陸上・駅伝

特集:パリオリンピック・パラリンピック

東京マラソンで西山雄介はパリに届かず涙 遅い中、レース動かせず

男子の日本選手トップとなる9位でゴールした西山雄介(撮影・西岡臣)

(東京マラソン 3日、東京都庁ー東京駅前)

西山雄介が駒澤大で得た財産、世界陸上マラソンの経験を生かしてパリ五輪へ

 西山雄は懸命に腕を振っていた。ゴールまで残り300メートル付近。フィニッシュ地点の時計が2時間5分51秒を示した。この瞬間、パリへの道は閉ざされた。

 顔を覆う。「五輪に行きたかった。ただそれだけです……」。あふれる涙を抑えきれなかった。

 代表枠獲得の自信はあった。「設定記録を突破するだけの練習は積めた」。だが、レース中、想定外の事態に対応できなかった。

 ペースメーカー(PM)の走りが安定しない。下りが続き「貯金」できるはずの最初の5キロは、予定より10秒ほど遅いタイムで通過。19キロ過ぎには複数人の転倒に巻き込まれた。中間点(ハーフ)でも設定記録を切れるか微妙なペースで進んだ。

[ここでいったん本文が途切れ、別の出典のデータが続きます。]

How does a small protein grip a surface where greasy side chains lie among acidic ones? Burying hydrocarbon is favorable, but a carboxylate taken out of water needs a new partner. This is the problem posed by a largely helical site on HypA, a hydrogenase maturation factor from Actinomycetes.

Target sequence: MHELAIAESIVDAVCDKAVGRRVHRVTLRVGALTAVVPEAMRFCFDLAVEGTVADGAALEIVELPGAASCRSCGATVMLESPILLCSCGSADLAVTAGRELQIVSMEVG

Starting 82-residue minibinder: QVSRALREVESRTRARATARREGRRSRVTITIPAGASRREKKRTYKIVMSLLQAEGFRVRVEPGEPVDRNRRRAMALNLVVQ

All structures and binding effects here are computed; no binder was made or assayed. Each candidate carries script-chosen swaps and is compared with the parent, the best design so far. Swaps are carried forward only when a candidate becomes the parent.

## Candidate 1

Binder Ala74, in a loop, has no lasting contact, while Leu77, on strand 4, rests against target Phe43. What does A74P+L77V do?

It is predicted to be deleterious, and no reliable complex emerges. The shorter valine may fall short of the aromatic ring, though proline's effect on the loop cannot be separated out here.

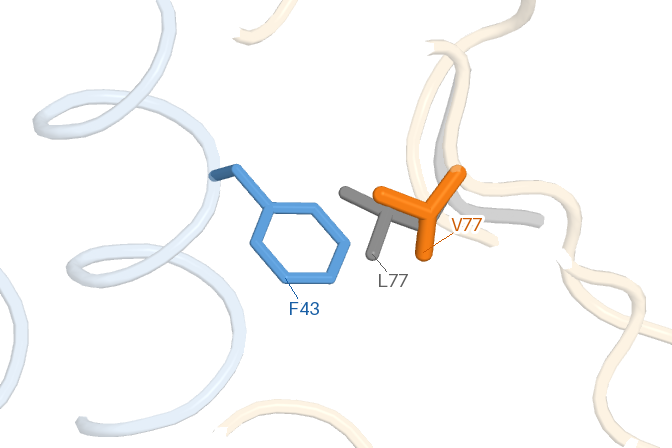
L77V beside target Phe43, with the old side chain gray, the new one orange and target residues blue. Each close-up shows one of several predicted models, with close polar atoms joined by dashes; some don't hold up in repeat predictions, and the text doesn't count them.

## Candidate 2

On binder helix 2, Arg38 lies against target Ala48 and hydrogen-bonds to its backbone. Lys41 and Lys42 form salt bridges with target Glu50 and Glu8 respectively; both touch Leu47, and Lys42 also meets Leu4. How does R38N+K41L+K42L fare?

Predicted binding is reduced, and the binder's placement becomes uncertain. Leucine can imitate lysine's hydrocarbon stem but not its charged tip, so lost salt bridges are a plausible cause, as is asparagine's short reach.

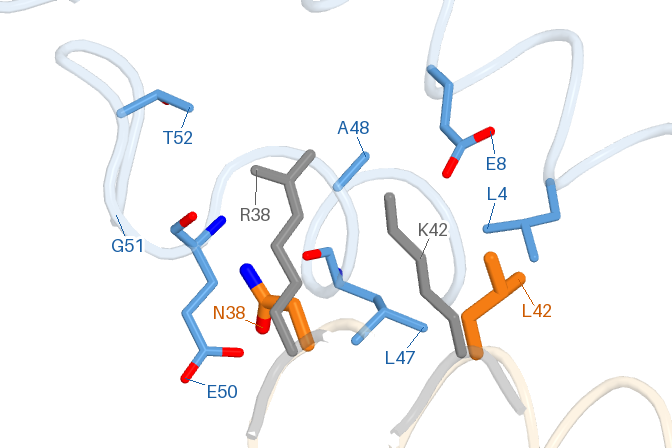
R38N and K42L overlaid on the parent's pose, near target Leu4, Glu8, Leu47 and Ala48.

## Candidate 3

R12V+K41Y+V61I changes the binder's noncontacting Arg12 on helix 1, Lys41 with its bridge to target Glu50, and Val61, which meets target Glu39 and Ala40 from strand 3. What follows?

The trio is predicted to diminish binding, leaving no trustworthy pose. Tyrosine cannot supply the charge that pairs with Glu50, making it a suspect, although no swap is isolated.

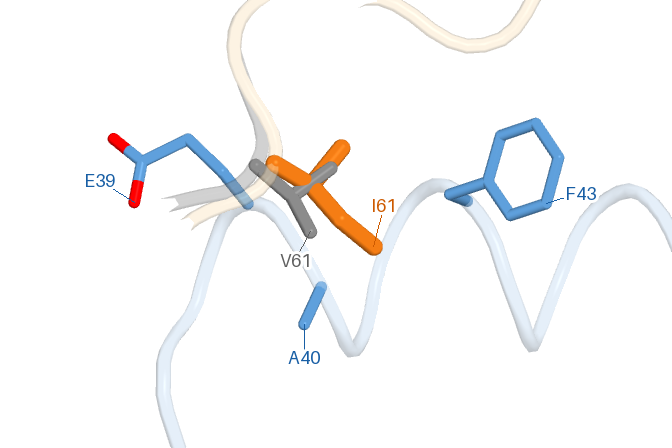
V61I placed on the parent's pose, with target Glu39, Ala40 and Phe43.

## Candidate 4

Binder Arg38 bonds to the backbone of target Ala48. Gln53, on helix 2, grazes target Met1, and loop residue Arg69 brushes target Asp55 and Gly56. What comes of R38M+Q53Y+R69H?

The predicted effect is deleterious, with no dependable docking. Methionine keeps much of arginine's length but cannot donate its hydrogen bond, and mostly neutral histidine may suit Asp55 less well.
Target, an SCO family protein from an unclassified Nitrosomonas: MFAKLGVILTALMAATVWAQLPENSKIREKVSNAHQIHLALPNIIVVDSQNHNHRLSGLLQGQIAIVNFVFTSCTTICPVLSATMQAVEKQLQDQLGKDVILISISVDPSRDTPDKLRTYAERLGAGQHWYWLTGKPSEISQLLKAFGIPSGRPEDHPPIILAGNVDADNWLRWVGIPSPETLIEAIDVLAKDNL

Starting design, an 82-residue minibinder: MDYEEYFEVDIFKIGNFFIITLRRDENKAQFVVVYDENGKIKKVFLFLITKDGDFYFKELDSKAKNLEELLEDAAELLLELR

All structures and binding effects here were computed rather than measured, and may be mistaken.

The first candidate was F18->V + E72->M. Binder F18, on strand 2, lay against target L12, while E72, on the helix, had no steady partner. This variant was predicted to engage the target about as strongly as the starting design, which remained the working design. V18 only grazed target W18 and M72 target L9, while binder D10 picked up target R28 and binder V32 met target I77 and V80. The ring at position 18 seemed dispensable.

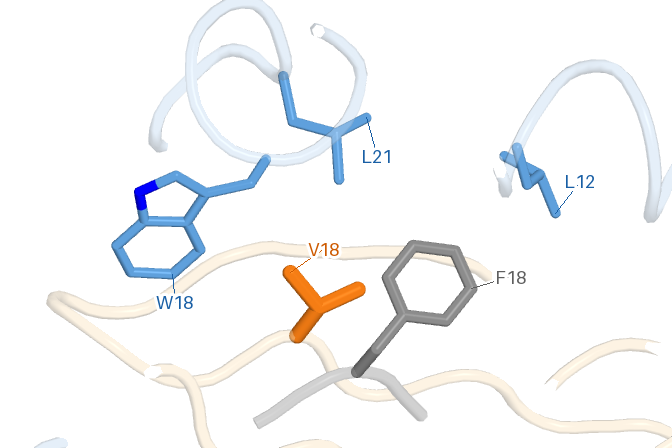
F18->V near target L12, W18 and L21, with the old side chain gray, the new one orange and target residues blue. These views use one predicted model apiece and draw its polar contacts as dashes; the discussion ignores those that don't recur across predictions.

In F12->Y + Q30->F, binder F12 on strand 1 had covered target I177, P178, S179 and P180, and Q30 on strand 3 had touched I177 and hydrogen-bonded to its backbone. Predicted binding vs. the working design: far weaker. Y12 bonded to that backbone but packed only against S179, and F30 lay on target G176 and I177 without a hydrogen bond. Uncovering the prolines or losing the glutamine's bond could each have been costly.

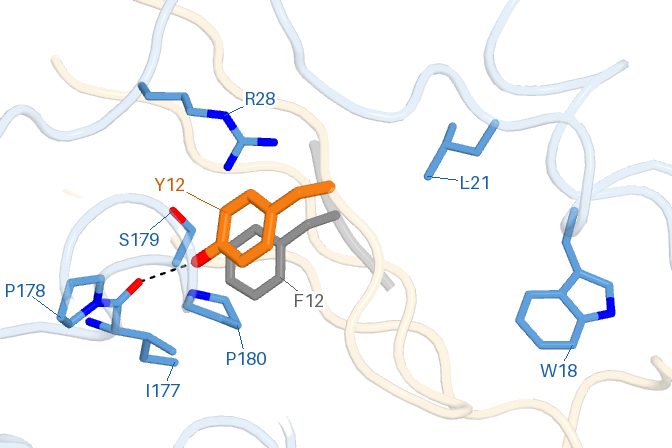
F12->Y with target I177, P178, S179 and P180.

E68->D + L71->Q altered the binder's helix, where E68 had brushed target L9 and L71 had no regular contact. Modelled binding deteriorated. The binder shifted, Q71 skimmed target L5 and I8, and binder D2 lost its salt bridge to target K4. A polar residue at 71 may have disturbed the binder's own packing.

 こうした状況なら、勇気を出してレースを動かせばいい。大阪国際女子では前田穂南が21キロ付近でPMを置き去りにして仕掛け、日本記録を更新した。

 西山雄は「PMが思ったよりも遅かった」と感じつつ、「後半に攻める走りをすれば(設定記録を)切れる」と仕掛けなかった。30キロまでPM頼り。その後、劇的にタイムを縮めるだけの力は残っていなかった。日本陸連の瀬古利彦ロードランニングコミッションリーダーは「五輪へのプレッシャーなのかな」と嘆き、高岡寿成シニアディレクターも「レースは生もの。その中でどう対応するか」。

 世界との差は開くばかりだ。五輪代表3人には、本番ではわくわくするような攻める走りを期待したい。